陆柏易是跟着时谦的车来的医院,他可以坐公交回去,可有免费的司机干嘛不用呢?
捎上我捎上我!
走吧走吧,我们现在就走,让顾经闲自己一个人享受一下自由。陆柏易起身,扔掉香蕉皮,拍了拍手。
他扭头对顾经闲说:那什么,其实你偷偷摸摸吃几个我的水果,我也不会发现的,没关系,想吃就吃,当做是我照顾病患的。

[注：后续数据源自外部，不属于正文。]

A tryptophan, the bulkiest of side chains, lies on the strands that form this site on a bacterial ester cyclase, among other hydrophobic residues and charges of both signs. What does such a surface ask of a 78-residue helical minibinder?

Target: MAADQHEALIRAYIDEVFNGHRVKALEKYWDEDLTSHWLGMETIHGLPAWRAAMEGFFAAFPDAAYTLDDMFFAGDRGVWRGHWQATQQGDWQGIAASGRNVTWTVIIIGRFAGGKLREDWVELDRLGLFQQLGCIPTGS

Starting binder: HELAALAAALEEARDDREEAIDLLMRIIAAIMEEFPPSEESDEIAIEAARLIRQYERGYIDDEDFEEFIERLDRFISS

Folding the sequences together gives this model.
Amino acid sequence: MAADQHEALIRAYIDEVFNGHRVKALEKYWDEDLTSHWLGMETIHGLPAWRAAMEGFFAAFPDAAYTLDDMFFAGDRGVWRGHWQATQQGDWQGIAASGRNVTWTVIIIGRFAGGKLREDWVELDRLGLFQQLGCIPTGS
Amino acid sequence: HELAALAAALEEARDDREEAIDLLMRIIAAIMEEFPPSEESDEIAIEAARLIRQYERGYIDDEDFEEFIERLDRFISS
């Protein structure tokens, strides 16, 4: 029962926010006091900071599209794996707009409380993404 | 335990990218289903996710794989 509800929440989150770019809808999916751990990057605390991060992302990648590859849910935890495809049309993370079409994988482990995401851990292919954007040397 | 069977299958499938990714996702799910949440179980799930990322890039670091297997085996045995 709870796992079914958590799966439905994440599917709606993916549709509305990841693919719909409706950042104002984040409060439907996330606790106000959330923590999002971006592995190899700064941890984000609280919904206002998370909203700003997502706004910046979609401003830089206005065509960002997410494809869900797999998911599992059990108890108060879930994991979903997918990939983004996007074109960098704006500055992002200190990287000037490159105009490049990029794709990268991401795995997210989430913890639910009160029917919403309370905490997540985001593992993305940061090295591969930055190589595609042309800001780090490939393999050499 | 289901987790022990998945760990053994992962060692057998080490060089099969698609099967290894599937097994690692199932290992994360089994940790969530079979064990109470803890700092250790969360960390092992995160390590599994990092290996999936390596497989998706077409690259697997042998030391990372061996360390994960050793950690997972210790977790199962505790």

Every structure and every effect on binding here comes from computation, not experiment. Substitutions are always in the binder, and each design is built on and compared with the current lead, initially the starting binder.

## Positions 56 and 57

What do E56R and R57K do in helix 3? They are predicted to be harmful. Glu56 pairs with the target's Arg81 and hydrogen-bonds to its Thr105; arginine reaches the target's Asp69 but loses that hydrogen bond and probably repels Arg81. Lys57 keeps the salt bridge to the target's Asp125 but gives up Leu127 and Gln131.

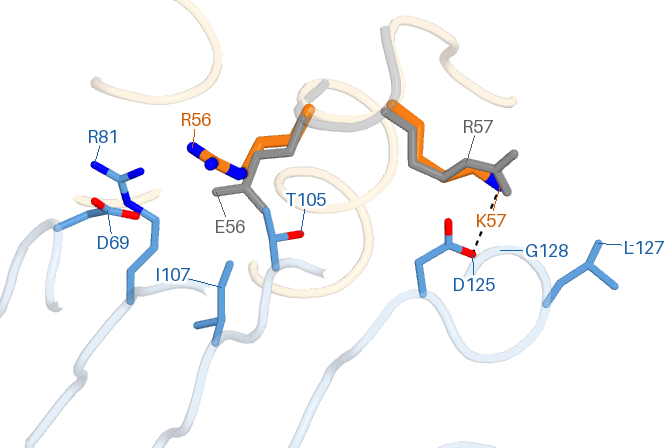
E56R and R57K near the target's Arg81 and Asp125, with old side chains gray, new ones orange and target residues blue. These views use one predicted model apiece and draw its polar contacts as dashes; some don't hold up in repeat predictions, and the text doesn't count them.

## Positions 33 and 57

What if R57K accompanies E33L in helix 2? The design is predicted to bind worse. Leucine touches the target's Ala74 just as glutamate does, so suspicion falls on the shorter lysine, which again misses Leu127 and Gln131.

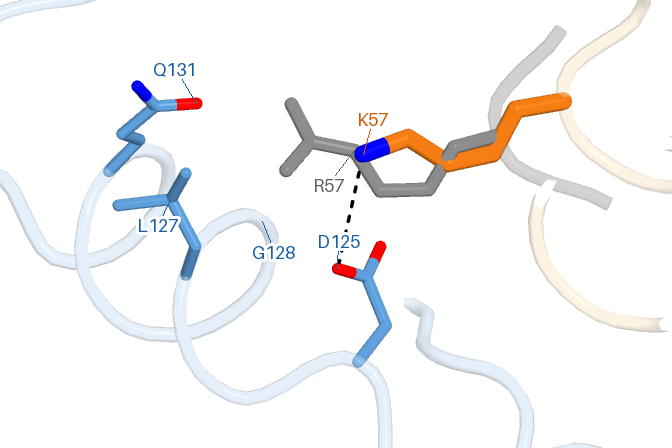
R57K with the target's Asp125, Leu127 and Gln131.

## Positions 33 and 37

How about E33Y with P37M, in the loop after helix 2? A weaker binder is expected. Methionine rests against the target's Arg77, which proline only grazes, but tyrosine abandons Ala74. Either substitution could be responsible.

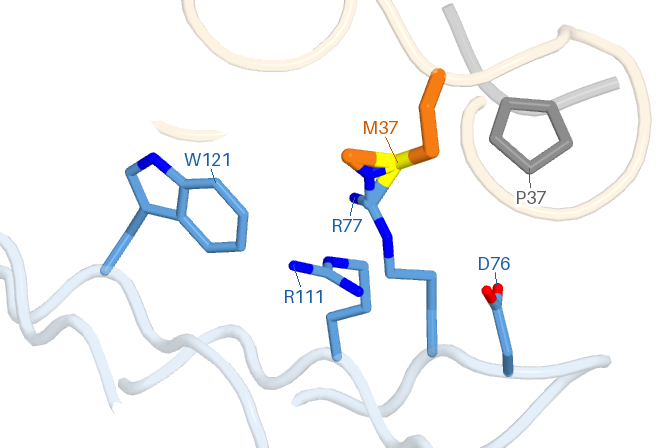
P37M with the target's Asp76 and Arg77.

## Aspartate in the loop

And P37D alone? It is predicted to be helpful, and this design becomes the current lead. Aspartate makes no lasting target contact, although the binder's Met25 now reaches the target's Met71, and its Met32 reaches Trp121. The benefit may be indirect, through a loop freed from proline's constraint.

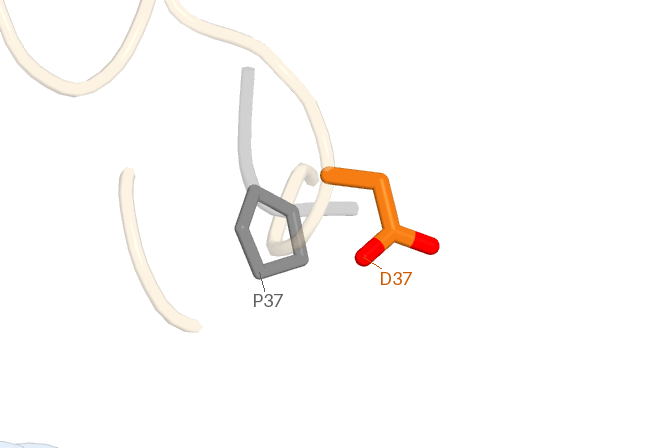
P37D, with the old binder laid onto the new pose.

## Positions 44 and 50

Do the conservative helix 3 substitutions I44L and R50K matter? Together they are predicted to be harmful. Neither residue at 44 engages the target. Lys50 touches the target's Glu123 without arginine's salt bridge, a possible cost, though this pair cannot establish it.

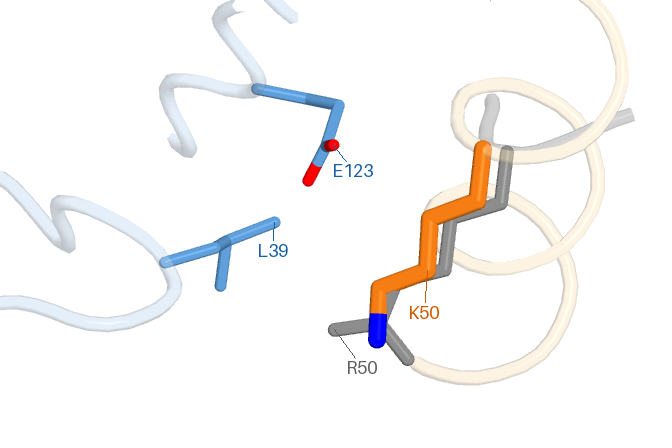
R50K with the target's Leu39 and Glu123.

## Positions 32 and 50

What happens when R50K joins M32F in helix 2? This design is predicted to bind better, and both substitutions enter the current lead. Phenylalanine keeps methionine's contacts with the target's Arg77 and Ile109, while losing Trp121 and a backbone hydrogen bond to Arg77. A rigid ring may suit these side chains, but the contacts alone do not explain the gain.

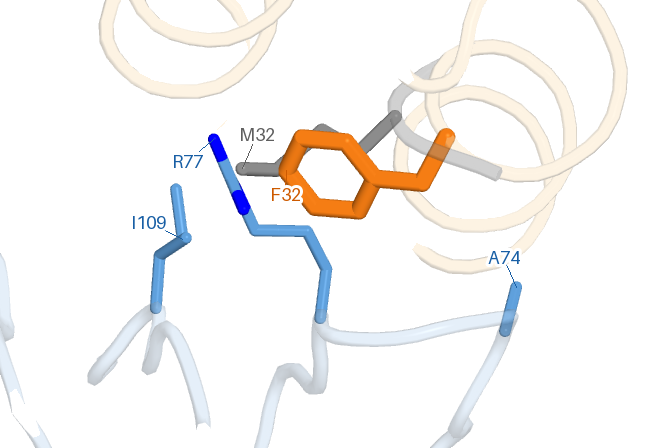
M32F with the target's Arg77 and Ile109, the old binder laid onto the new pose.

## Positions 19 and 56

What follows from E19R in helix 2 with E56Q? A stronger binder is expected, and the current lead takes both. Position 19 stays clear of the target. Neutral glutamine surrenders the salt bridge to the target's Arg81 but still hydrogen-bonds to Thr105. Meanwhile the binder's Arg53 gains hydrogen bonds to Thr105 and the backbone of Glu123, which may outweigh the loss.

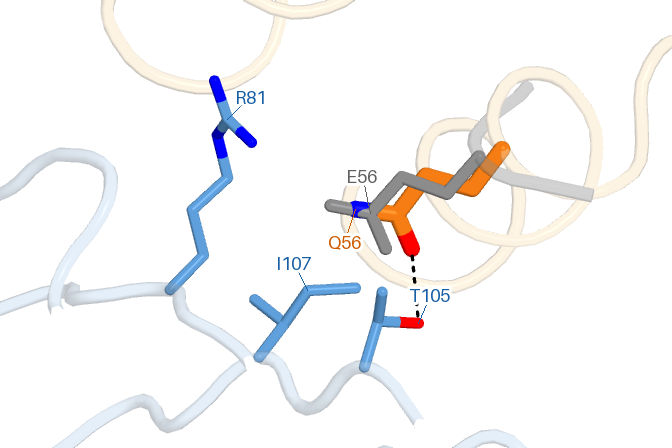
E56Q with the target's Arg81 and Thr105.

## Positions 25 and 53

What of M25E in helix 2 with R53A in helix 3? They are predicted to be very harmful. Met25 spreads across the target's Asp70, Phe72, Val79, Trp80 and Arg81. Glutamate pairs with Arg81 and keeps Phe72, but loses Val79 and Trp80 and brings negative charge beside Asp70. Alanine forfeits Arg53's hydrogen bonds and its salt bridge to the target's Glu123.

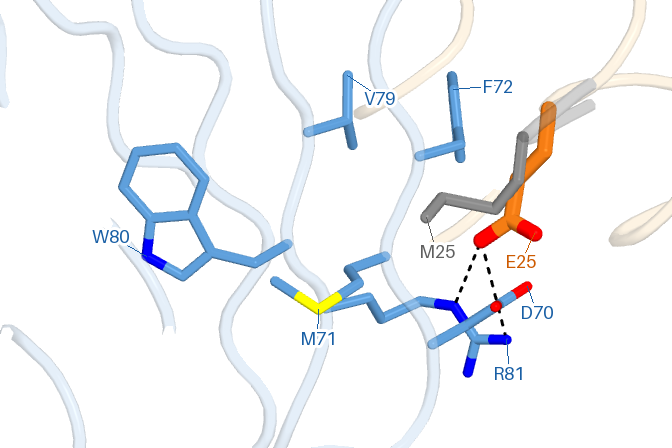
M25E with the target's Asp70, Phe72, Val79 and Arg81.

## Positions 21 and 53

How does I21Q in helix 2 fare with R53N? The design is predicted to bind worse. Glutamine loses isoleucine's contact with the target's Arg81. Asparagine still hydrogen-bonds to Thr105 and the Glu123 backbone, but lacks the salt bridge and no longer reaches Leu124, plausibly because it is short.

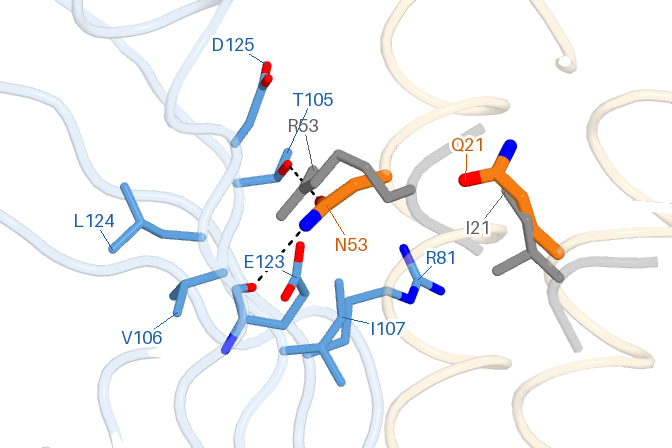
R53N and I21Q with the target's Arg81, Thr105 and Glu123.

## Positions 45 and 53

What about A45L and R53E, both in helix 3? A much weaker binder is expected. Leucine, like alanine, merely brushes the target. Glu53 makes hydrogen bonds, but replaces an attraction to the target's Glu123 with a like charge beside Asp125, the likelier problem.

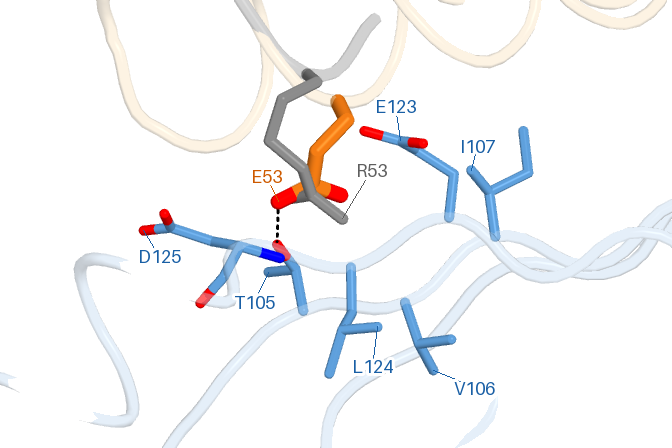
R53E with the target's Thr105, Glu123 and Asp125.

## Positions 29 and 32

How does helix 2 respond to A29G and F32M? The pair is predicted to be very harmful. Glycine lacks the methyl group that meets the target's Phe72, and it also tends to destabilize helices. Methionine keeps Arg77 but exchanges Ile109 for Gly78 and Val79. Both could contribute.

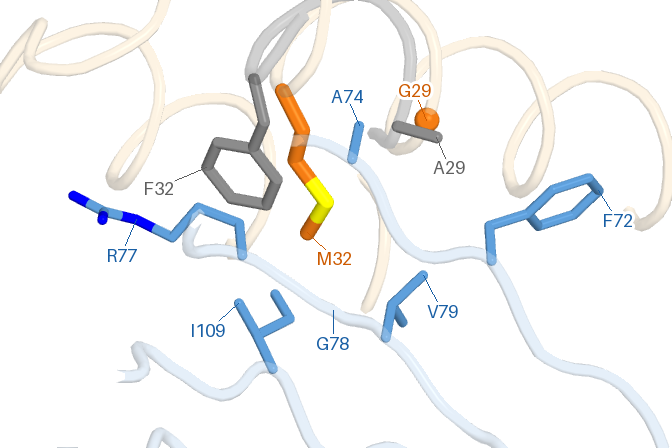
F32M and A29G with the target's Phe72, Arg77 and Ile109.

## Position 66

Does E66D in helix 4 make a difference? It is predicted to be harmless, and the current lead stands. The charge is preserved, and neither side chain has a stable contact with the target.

还在啃苹果的顾经闲被梗了下,叼着苹果,打开手机给他转账:陆柏易,刚刚你吃的那个香蕉,算我送你的,没关系,想吃多少吃多少,吃多点,就当是我关爱智障的。
时怀看着他俩,被逗得乐不可支。
时谦摇摇头:走吧。
车上,时怀自然坐在了副驾驶,陆柏易钻进后车座后,发现里面竟然有人。
因为车是停在停车库里,视线并不怎么明朗,陆柏易也没看出来是谁,只是打了个招呼。
时谦调了下冷气,就拉下手刹上路。
过几天我弟生日,你要不要来?时谦目视前方,不时往后视镜里看看路况。
诶?时怀你过几天生日啊?陆柏易一听到有这种活动,就非常感兴趣。
去啊去啊,周几啊?几点啊?要邀请函不?
这周日,下午六点,你报你的大名就能进。跟陆柏易聊天,时谦也觉得挺轻松,对话都挺欢乐。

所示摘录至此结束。